Some Observations on Asia Tech 2017
I'm not feeling quite bold enough to make predictions about 2018. After all, a year ago I didn't get why bitcoin was worth $1,000 (yeah, I know), or why Pokemon Go was so exciting.
Instead, here are a few of my observations about the Asian technology industry over the past 12 months.
- Asean's Big Year
Last December, I predicted that 2017 might be the year of the Southeast Asian startup. This wasn't some incredible feat of Nostradamus. It was kind of obvious, with a few unicorns in gestation or already born, and Asean home to more than 600 million people and nine growing economies. 1
Yet the concern I had then still persists, namely that a few countries are attracting most of the money and this will need to change.
While Indonesia almost caught up with Singapore in terms of deals and funding this year, the rest of the region remains way behind. Data from CB Insights through Sept. 6 show Malaysia, in third place, attracted less than a quarter of the money that leader Singapore received. Some of those funds will flow over borders as startups like GrabTaxi Holdings Pte and Lazada Group SA spread their wings, but it's not the same as seeding new companies.
- China's Influence Grows
It would be a stretch to blame Chinese companies like Alibaba Group Holding Ltd. or Didi Chuxing for the continued inequality of funding. But as they keep throwing their cash around, we'll see the big Southeast Asian startups get even bigger. Grab and Lazada are such examples. Some market watchers say Alibaba and Tencent Holdings Ltd. are beginning to carve up the region's startup ecosystem.
If I were to take an optimistic view of this, then I'd say that more interest and more money can help the region develop. Alibaba and Tencent are without a doubt leaders in social, e-commerce and payments, thus any technologies and know-how they bring could help spur local startups.
A pessimist would see this as empire building, threatening the opportunity for domestic firms to develop their own technologies and platforms. Technological independence could help stave off Chinese hegemonies just as Asean starts to wean itself off American dominance.

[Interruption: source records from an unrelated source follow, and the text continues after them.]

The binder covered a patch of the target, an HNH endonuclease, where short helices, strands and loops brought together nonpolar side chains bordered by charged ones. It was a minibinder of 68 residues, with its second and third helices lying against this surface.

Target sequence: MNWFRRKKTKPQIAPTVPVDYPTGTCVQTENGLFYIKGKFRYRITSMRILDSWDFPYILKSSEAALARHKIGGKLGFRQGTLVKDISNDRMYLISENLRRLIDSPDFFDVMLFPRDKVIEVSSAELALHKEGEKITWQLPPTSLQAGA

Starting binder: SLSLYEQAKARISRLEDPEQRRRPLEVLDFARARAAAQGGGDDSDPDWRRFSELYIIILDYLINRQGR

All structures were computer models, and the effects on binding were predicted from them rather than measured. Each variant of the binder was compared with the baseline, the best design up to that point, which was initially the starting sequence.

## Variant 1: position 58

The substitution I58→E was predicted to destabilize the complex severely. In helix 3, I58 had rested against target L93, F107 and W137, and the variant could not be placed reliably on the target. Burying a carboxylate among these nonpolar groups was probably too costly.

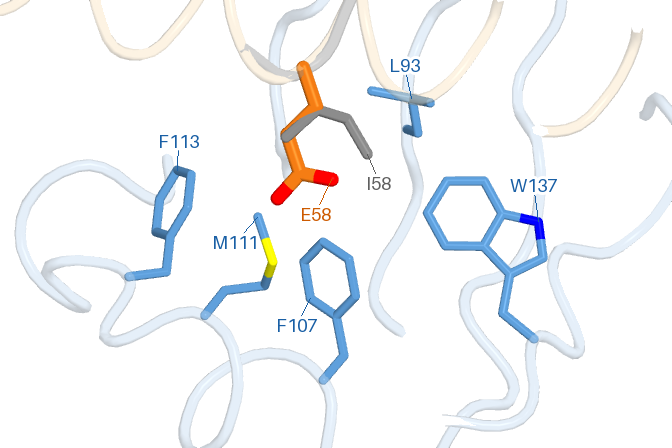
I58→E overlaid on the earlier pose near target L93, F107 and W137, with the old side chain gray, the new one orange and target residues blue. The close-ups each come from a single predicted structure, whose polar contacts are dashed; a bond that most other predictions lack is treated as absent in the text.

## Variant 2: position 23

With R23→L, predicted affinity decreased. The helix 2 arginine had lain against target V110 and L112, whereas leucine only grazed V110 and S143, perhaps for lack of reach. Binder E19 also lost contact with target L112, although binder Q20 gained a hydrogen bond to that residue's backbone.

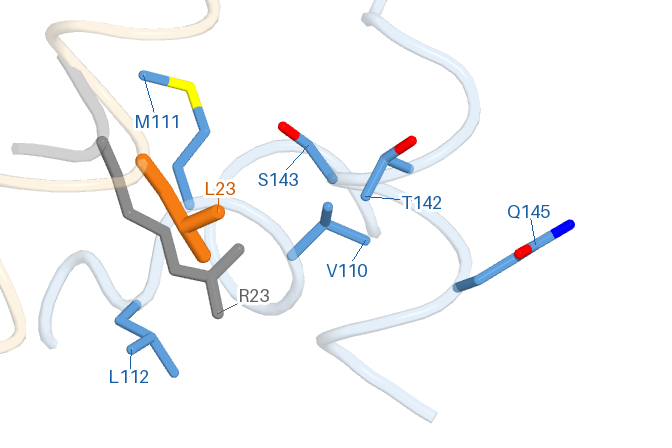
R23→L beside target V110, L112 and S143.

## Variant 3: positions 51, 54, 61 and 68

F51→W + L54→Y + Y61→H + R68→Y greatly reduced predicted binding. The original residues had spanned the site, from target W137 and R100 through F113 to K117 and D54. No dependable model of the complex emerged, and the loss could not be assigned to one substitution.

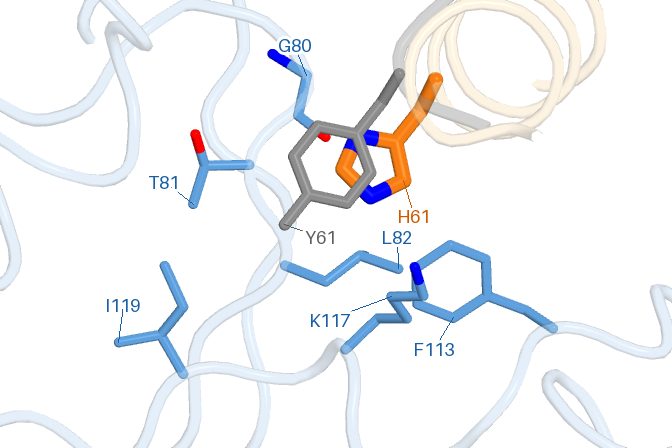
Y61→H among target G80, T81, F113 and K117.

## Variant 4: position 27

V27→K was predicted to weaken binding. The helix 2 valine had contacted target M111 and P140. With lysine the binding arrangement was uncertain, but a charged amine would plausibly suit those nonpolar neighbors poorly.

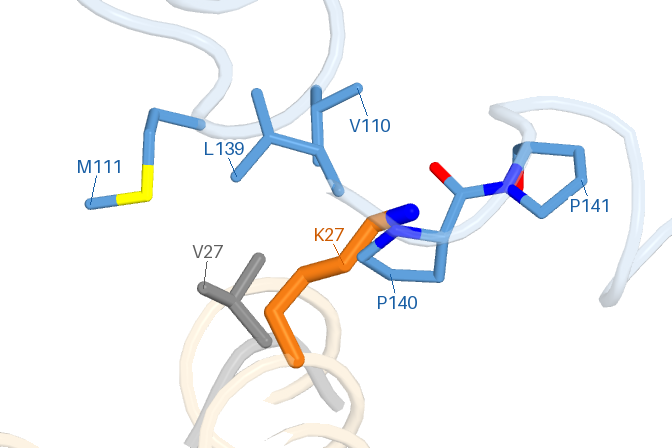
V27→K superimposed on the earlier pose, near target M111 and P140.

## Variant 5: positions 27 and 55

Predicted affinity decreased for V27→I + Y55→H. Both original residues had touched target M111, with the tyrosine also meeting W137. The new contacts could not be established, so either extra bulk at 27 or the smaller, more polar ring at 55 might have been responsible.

The main balancing force is likely to come from Japan. More specifically, from Masayoshi Son.
SoftBank Group Corp. joined a $2 billion round in Grab in July. The other major investor: China's Didi Chuxing. Meanwhile, Son also has his $100 billion Vision Fund on tap. Son has already shown his willingness to throw that weight around with the bold decision to invest in both Uber Technologies Inc. and Didi Chuxing.
Venture capitalists rarely invest in competing startups due to conflicts of interest. But Son doesn't follow rules, and 2017 highlighted that fact.

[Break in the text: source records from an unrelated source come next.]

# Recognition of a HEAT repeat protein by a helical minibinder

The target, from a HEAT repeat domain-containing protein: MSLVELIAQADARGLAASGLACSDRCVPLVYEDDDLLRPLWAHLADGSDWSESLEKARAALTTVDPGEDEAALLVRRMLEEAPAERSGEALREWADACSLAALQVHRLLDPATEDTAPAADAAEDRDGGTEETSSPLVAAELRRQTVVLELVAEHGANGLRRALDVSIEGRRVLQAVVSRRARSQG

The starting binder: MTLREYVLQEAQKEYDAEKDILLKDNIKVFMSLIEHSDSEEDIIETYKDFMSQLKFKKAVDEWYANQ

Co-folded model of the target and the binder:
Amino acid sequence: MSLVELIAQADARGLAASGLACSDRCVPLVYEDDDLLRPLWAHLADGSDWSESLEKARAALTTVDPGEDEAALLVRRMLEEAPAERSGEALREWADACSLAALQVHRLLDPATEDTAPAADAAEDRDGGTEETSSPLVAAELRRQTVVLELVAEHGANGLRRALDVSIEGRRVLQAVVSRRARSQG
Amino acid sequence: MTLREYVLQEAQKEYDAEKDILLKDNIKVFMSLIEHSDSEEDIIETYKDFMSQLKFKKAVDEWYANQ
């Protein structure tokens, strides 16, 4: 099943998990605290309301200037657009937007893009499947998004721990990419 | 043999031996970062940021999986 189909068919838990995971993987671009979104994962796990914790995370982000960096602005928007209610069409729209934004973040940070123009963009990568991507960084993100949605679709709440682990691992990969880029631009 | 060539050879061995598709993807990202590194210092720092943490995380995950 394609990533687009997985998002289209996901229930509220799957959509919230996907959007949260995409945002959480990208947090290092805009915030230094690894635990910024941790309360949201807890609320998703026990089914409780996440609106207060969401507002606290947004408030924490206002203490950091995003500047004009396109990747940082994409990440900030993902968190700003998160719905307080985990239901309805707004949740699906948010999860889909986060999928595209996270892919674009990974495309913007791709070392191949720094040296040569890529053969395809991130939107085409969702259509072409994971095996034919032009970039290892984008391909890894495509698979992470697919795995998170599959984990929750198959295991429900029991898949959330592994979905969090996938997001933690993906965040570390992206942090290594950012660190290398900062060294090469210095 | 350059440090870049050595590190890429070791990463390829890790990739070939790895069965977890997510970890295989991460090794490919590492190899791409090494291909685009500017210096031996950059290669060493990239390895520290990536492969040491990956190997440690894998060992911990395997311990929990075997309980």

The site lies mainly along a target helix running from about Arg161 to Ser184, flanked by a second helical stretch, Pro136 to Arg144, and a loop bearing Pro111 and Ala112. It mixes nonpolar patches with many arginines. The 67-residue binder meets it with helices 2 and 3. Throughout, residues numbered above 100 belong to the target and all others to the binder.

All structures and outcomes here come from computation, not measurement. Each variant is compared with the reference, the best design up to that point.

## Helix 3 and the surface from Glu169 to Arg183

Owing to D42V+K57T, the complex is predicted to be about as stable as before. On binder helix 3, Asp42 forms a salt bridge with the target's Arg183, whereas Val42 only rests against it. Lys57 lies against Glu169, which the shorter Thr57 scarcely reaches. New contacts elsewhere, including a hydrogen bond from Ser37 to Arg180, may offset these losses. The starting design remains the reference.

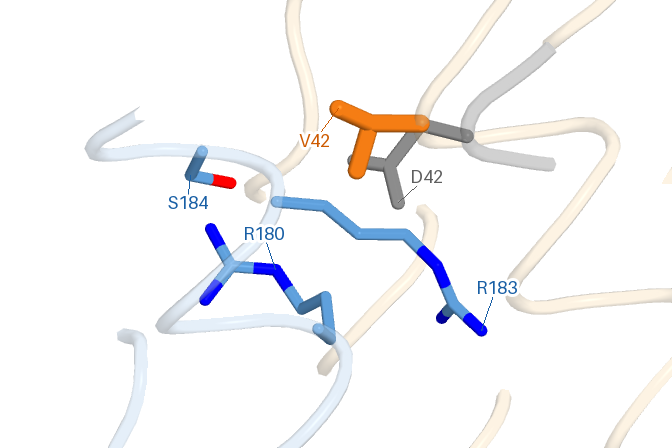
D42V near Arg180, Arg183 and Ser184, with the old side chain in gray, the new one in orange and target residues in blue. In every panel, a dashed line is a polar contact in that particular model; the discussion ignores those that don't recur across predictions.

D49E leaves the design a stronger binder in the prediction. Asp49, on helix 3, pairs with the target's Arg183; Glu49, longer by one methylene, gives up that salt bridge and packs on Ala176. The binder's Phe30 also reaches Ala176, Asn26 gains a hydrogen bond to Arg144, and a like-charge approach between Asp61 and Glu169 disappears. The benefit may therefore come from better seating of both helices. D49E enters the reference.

His game of chicken with Uber worked -- in November he threatened to invest in Lyft Inc. if Uber didn't play ball. But the same can't be said for his attempts to marry Sprint Corp. off to T-Mobile US Inc. Still, Son's reality distortion field showed Jobsian strength and has allowed him to plow on without concern.
- Games: Hot or Not
Nintendo Co. showed that console games are hip. But IPOs from Razer Inc. and Sea Ltd. (aka Garena) tell a different story. Razer convinced investors that people really do want to buy expensive gaming kits, and Sea made the case for a booming Southeast Asia mobile games market. Post-IPO, however, shares in both have declined and it's starting to look like their stories should be shelved in the library's fantasy section.
- Phone Smarts
Bankers have been selling executives at Xiaomi Corp. on the idea that the company is worth $100 billion. Here's me: ROFL.
Meanwhile, shares of Apple Inc., which takes more than 80 percent of global smartphone industry profit, have begun to decouple from those of its main supplier, Hon Hai Precision Industry Co. Investors in Apple stayed bullish (until this week) while Hon Hai (aka Foxconn) shareholders have been heading for the exit since iPhone X launched. Both can't be right.